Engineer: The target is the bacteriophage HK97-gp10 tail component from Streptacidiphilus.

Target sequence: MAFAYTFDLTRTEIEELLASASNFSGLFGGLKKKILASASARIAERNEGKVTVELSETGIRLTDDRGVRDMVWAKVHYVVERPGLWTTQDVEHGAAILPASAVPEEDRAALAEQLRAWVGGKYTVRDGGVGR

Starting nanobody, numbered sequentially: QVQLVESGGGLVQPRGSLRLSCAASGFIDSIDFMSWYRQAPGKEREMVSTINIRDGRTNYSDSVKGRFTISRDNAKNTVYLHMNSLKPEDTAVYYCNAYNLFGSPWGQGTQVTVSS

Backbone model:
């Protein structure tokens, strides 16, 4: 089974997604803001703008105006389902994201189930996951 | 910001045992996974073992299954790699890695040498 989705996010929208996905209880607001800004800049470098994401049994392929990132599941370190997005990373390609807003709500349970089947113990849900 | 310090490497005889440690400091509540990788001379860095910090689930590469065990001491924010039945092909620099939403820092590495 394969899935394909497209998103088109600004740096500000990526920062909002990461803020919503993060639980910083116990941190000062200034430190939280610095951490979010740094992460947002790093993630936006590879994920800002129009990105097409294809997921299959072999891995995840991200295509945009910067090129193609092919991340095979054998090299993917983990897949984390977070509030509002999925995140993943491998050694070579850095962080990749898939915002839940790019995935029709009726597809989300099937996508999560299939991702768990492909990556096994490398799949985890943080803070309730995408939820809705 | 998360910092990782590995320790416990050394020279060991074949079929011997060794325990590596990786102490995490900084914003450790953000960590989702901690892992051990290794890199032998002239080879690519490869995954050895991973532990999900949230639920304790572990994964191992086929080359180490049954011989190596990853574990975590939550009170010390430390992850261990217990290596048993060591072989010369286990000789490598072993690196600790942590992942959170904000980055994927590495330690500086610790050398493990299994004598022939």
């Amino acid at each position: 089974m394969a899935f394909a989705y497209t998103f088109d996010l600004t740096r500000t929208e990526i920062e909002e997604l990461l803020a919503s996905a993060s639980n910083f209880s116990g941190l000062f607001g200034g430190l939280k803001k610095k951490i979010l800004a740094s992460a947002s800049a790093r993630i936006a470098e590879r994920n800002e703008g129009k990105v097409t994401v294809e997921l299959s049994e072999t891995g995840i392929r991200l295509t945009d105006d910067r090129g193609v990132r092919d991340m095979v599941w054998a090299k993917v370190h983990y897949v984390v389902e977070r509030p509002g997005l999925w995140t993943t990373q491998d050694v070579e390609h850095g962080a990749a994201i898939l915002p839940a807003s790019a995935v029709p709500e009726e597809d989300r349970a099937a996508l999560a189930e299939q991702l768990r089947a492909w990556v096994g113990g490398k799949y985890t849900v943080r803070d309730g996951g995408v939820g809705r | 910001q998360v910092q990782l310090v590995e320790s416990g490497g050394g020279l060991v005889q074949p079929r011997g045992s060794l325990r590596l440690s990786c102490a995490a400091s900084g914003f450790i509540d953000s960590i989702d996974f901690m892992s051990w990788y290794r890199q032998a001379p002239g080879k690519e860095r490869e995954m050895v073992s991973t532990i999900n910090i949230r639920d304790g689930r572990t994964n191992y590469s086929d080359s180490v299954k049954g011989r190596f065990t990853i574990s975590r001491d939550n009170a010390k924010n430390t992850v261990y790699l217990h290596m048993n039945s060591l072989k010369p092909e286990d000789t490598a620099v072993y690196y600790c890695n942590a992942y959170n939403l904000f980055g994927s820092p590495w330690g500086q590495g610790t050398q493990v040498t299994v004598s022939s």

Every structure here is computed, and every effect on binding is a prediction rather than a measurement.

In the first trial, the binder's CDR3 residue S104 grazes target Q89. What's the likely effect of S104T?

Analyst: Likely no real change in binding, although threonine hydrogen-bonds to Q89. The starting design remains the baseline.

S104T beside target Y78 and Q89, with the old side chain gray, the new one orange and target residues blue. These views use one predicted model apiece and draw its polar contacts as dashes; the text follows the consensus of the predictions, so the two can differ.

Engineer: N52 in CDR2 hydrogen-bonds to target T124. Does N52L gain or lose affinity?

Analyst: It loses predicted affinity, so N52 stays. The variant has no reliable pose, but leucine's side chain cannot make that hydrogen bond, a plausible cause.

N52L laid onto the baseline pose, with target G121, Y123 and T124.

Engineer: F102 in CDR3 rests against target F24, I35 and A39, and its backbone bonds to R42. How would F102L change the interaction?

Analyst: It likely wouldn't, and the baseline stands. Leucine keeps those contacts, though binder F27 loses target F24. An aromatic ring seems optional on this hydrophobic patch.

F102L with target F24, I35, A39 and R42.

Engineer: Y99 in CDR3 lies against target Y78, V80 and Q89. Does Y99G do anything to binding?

_ _ _ _ _ _ _

● **INSTRUCTIONS FOR THE TASK**:
Retype, exactly and in full, the lines above from the one containing "Every structure here" through the one containing "Analyst: Likely no".

● **ANSWER SPACE**:
Every structure here is computed, and every effect on binding is a prediction rather than a measurement.

In the first trial, the binder's CDR3 residue S104 grazes target Q89. What's the likely effect of S104T?

Analyst: Likely no real change in binding, although threonine hydrogen-bonds to Q89. The starting design remains the baseline.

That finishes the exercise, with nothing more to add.